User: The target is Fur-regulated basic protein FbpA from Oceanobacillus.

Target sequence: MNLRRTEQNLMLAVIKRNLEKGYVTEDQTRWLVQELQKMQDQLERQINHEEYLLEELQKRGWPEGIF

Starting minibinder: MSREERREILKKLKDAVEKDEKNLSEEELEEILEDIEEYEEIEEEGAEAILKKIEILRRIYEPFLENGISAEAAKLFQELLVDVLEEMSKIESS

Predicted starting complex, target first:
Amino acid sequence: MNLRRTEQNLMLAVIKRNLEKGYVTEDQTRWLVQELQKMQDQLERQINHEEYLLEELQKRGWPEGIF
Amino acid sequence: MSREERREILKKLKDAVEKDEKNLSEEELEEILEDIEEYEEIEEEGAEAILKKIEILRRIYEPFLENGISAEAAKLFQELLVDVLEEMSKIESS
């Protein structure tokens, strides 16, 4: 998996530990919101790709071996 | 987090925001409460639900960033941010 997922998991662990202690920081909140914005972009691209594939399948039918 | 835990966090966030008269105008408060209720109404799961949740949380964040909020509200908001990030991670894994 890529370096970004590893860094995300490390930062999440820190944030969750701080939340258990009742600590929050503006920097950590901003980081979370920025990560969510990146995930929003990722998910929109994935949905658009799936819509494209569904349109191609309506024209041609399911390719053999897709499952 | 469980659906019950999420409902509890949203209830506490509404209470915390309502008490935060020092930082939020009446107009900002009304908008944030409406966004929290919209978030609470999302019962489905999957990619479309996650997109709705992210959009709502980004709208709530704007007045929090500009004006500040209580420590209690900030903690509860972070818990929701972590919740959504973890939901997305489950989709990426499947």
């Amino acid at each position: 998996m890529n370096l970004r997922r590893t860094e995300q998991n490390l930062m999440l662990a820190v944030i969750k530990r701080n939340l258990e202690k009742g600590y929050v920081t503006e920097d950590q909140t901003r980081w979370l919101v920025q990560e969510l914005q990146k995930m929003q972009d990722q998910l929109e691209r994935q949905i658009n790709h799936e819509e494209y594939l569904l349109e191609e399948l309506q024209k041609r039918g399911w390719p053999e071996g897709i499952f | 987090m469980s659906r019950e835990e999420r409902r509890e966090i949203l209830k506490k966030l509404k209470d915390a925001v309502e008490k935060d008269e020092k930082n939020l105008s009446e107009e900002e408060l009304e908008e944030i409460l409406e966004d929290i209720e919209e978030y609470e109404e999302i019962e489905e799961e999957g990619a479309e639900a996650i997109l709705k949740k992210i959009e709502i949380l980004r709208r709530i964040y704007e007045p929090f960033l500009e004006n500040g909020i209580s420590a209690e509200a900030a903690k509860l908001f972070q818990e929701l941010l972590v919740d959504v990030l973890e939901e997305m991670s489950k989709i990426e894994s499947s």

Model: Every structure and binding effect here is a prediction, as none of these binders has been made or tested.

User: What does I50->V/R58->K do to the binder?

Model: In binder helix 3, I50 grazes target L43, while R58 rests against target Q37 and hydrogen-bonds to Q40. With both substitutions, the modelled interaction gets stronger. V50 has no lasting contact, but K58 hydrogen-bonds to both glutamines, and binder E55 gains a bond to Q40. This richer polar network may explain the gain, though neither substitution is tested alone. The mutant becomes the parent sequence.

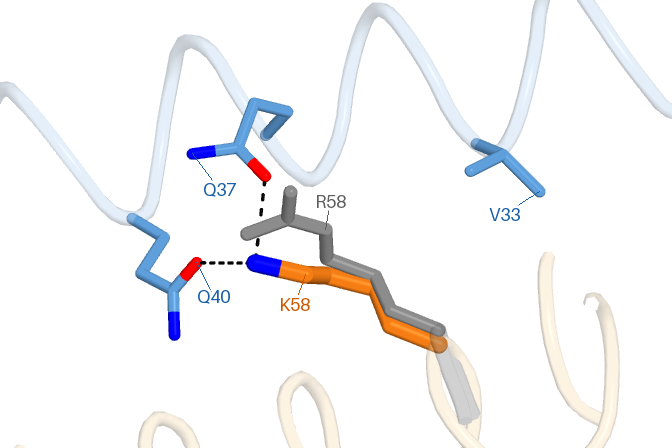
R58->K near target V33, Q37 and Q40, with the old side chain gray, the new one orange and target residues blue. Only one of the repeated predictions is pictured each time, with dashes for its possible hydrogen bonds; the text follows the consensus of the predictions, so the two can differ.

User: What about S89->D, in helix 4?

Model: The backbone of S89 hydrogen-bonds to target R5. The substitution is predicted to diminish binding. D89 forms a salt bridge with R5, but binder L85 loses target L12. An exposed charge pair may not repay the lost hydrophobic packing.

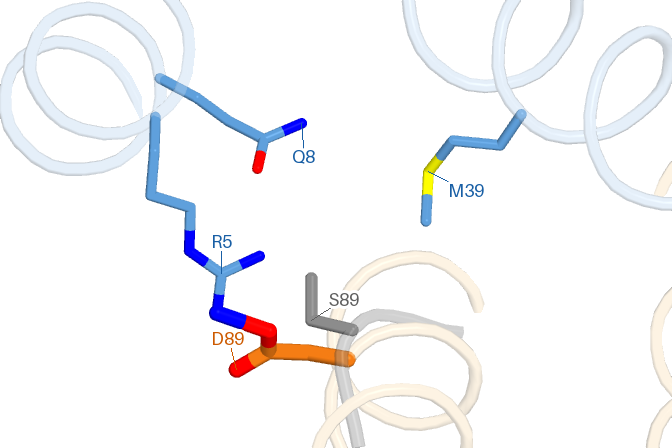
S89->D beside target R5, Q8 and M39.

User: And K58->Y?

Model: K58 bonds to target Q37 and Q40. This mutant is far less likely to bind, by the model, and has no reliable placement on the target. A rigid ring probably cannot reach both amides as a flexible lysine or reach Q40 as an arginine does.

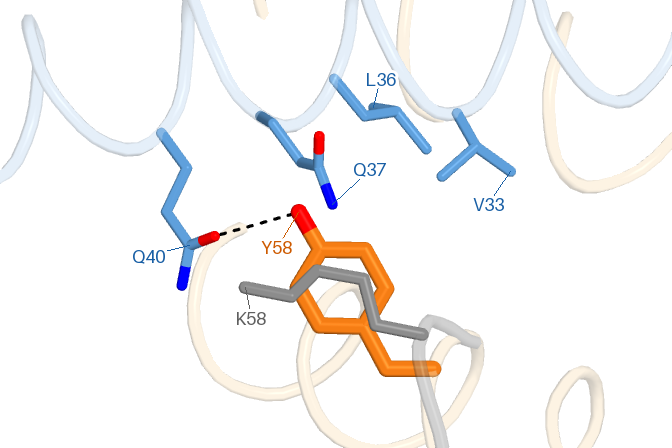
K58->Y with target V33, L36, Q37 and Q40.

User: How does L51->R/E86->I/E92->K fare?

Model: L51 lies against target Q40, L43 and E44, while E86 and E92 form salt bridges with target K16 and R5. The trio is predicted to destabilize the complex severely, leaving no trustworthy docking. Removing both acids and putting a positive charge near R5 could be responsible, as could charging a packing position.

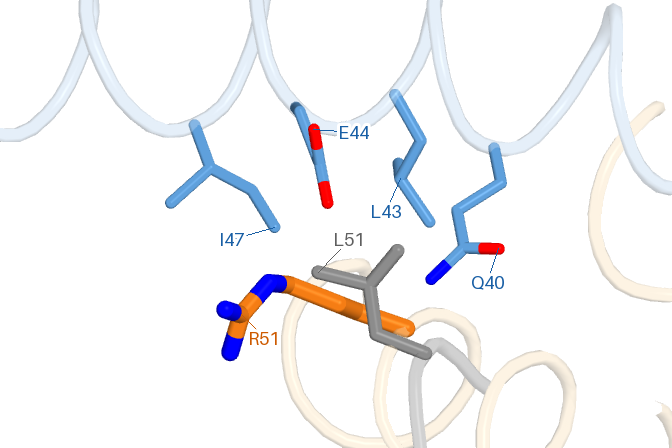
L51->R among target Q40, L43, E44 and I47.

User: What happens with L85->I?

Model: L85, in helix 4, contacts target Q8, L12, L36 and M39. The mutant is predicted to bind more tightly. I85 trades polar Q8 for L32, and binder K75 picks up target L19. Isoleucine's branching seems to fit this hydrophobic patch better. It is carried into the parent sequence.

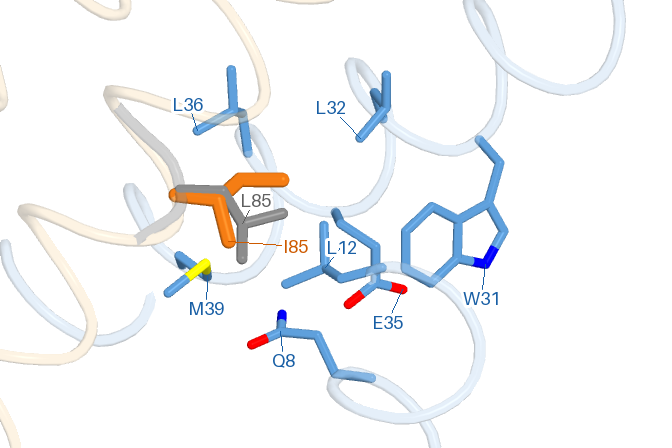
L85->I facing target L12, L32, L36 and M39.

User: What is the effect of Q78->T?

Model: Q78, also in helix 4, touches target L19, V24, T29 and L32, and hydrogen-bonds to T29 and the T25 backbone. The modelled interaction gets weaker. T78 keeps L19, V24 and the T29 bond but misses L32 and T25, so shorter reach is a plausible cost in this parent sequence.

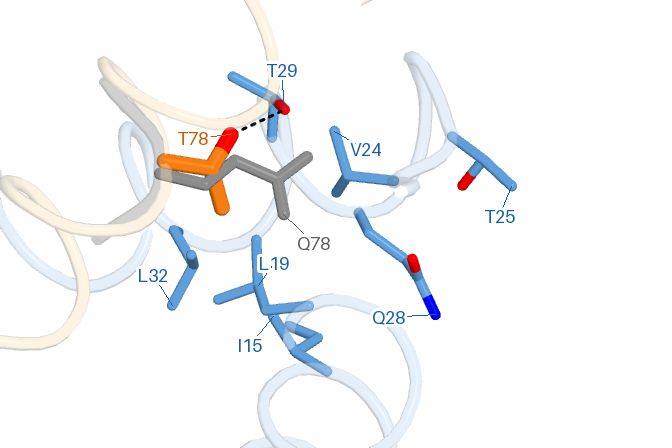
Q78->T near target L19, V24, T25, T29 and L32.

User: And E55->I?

TASK PROMPT:
The line with "structure tokens, strides" is the last to include; transcribe exactly every line from the top of the material above down to it.

FINAL ANSWER:
User: The target is Fur-regulated basic protein FbpA from Oceanobacillus.

Target sequence: MNLRRTEQNLMLAVIKRNLEKGYVTEDQTRWLVQELQKMQDQLERQINHEEYLLEELQKRGWPEGIF

Starting minibinder: MSREERREILKKLKDAVEKDEKNLSEEELEEILEDIEEYEEIEEEGAEAILKKIEILRRIYEPFLENGISAEAAKLFQELLVDVLEEMSKIESS

Predicted starting complex, target first:
Amino acid sequence: MNLRRTEQNLMLAVIKRNLEKGYVTEDQTRWLVQELQKMQDQLERQINHEEYLLEELQKRGWPEGIF
Amino acid sequence: MSREERREILKKLKDAVEKDEKNLSEEELEEILEDIEEYEEIEEEGAEAILKKIEILRRIYEPFLENGISAEAAKLFQELLVDVLEEMSKIESS
């Protein structure tokens, strides 16, 4: 998996530990919101790709071996 | 987090925001409460639900960033941010 997922998991662990202690920081909140914005972009691209594939399948039918 | 835990966090966030008269105008408060209720109404799961949740949380964040909020509200908001990030991670894994 890529370096970004590893860094995300490390930062999440820190944030969750701080939340258990009742600590929050503006920097950590901003980081979370920025990560969510990146995930929003990722998910929109994935949905658009799936819509494209569904349109191609309506024209041609399911390719053999897709499952 | 469980659906019950999420409902509890949203209830506490509404209470915390309502008490935060020092930082939020009446107009900002009304908008944030409406966004929290919209978030609470999302019962489905999957990619479309996650997109709705992210959009709502980004709208709530704007007045929090500009004006500040209580420590209690900030903690509860972070818990929701972590919740959504973890939901997305489950989709990426499947």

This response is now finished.